Problem to work on
Everything below from the line with "Colleague: Leu10 has" through the line with "Scientist: What's the" must be retyped exactly, except the pictures.

****************

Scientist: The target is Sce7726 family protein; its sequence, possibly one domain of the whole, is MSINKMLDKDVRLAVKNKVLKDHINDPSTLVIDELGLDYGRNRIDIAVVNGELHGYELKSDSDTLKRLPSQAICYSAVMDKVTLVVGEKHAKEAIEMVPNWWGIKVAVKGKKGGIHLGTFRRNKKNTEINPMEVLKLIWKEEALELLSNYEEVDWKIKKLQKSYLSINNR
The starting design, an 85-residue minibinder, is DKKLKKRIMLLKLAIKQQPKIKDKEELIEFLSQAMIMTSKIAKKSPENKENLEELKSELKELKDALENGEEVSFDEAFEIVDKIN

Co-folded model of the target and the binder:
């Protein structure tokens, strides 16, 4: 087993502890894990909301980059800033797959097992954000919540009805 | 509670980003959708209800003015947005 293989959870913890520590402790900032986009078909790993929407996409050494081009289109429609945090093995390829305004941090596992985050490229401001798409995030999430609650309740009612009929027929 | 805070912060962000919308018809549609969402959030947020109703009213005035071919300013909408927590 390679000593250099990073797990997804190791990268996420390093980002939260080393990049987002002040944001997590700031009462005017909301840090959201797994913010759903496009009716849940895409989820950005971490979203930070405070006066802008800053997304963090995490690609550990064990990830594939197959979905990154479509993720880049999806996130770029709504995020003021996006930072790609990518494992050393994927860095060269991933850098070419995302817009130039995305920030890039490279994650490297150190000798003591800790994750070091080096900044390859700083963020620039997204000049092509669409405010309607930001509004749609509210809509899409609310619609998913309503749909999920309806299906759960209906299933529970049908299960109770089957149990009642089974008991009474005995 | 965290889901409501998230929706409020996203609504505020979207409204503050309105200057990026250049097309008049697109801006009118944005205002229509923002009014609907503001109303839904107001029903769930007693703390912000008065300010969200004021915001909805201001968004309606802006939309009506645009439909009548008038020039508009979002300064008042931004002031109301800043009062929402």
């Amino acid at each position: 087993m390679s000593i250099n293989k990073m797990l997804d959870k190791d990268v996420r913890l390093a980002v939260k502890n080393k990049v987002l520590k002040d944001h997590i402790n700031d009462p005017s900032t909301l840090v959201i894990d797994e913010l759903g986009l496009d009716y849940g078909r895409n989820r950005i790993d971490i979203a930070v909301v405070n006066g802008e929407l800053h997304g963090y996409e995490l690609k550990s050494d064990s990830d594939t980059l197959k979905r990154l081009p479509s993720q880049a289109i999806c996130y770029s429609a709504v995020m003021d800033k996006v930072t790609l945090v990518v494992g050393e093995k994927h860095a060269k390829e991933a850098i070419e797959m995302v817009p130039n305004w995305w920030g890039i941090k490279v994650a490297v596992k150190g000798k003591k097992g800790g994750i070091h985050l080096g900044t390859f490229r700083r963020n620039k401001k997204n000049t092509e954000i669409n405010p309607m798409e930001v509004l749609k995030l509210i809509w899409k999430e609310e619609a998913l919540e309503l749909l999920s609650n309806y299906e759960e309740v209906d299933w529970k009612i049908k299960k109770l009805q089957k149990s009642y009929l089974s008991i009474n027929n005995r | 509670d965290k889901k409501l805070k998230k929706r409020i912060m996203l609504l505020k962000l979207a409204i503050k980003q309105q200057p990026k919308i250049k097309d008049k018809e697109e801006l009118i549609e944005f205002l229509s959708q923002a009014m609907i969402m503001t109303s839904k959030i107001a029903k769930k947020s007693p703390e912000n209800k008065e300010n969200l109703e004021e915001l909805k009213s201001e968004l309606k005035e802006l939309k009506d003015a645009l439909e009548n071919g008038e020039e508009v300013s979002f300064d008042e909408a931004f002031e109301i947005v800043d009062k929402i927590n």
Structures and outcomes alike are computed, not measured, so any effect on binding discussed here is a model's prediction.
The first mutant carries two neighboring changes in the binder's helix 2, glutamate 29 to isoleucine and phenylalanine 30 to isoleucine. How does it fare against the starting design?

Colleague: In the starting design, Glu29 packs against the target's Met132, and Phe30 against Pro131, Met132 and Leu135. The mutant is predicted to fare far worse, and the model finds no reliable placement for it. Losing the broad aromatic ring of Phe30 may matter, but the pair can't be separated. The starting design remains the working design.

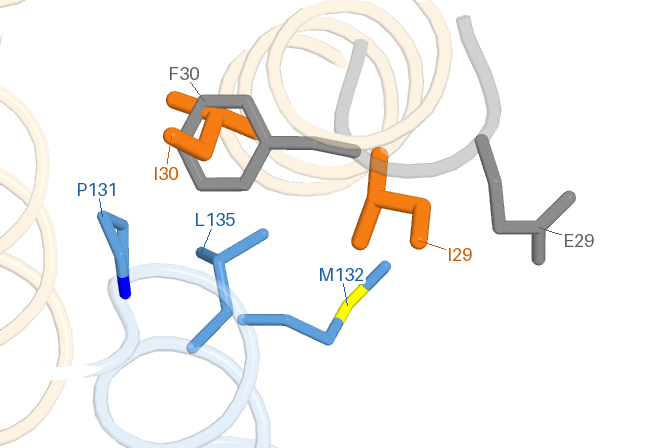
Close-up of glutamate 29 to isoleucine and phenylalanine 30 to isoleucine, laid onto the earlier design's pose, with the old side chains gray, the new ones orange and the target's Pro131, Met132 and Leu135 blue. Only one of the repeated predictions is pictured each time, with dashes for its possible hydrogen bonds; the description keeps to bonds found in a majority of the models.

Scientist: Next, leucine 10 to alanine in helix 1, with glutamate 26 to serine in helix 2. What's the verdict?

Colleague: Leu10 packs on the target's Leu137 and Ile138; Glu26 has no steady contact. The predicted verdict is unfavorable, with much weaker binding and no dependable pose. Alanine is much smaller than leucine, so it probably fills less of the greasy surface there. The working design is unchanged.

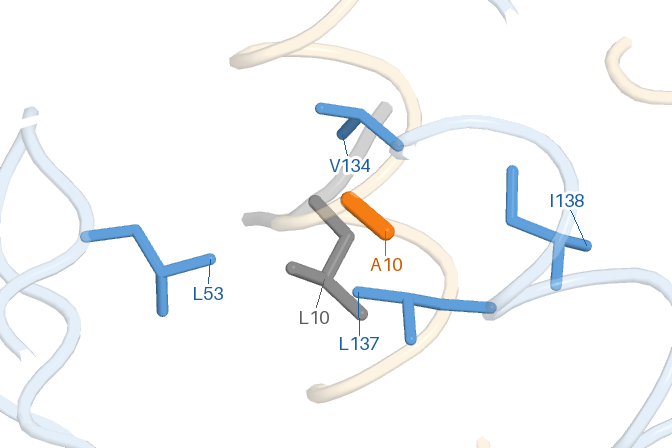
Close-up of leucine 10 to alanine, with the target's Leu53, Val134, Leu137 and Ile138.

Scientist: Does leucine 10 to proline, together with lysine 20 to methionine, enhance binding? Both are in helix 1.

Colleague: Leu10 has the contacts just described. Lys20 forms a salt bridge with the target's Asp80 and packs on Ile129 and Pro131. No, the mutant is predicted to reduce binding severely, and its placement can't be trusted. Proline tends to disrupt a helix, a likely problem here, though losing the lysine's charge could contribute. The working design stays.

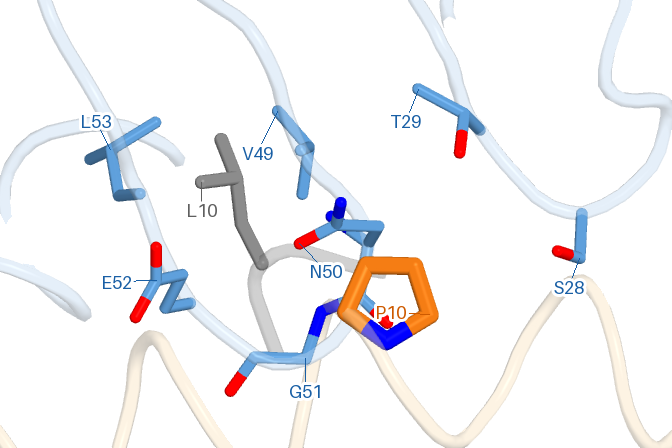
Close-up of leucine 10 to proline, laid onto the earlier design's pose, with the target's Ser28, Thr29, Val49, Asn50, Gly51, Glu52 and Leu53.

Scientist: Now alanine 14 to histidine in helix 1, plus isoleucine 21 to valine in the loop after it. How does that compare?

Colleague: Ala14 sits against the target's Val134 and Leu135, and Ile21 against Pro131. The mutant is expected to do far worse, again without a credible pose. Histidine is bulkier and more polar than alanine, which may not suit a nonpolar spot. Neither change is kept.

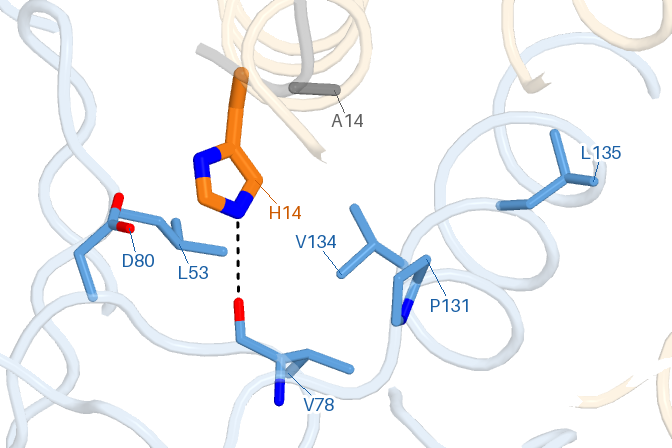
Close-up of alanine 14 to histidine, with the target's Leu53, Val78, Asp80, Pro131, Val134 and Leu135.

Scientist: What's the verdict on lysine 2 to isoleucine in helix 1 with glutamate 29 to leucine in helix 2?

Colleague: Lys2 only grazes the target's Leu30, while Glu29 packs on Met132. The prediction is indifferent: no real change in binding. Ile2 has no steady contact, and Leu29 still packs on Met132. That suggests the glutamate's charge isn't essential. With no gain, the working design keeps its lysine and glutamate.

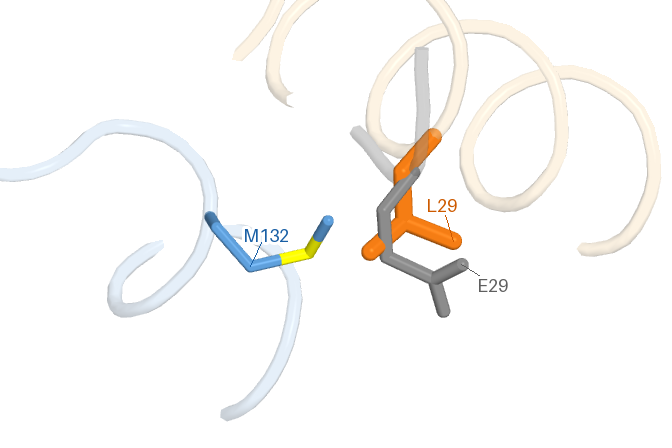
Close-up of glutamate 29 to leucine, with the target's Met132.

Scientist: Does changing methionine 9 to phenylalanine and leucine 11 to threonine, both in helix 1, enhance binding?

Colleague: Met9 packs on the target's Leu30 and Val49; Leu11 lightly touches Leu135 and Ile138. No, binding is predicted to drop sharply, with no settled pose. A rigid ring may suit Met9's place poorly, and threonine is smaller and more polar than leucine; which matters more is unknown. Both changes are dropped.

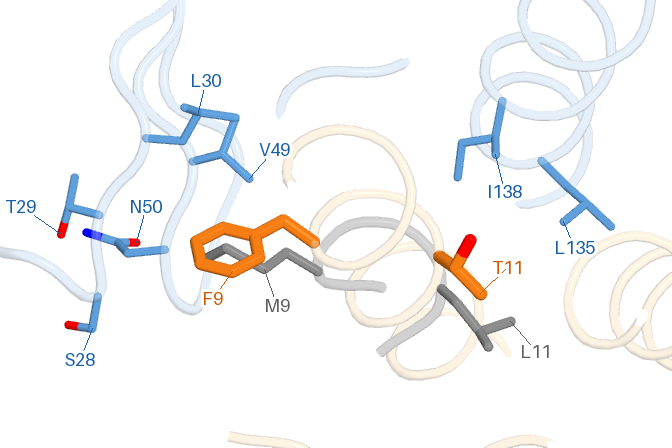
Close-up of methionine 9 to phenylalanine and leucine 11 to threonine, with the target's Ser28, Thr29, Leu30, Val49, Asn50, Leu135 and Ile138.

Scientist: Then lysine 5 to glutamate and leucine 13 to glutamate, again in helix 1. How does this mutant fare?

****************

Answer for this exercise
Colleague: Leu10 has the contacts just described. Lys20 forms a salt bridge with the target's Asp80 and packs on Ile129 and Pro131. No, the mutant is predicted to reduce binding severely, and its placement can't be trusted. Proline tends to disrupt a helix, a likely problem here, though losing the lysine's charge could contribute. The working design stays.

Close-up of leucine 10 to proline, laid onto the earlier design's pose, with the target's Ser28, Thr29, Val49, Asn50, Gly51, Glu52 and Leu53.

Scientist: Now alanine 14 to histidine in helix 1, plus isoleucine 21 to valine in the loop after it. How does that compare?

Colleague: Ala14 sits against the target's Val134 and Leu135, and Ile21 against Pro131. The mutant is expected to do far worse, again without a credible pose. Histidine is bulkier and more polar than alanine, which may not suit a nonpolar spot. Neither change is kept.

Close-up of alanine 14 to histidine, with the target's Leu53, Val78, Asp80, Pro131, Val134 and Leu135.

Scientist: What's the verdict on lysine 2 to isoleucine in helix 1 with glutamate 29 to leucine in helix 2?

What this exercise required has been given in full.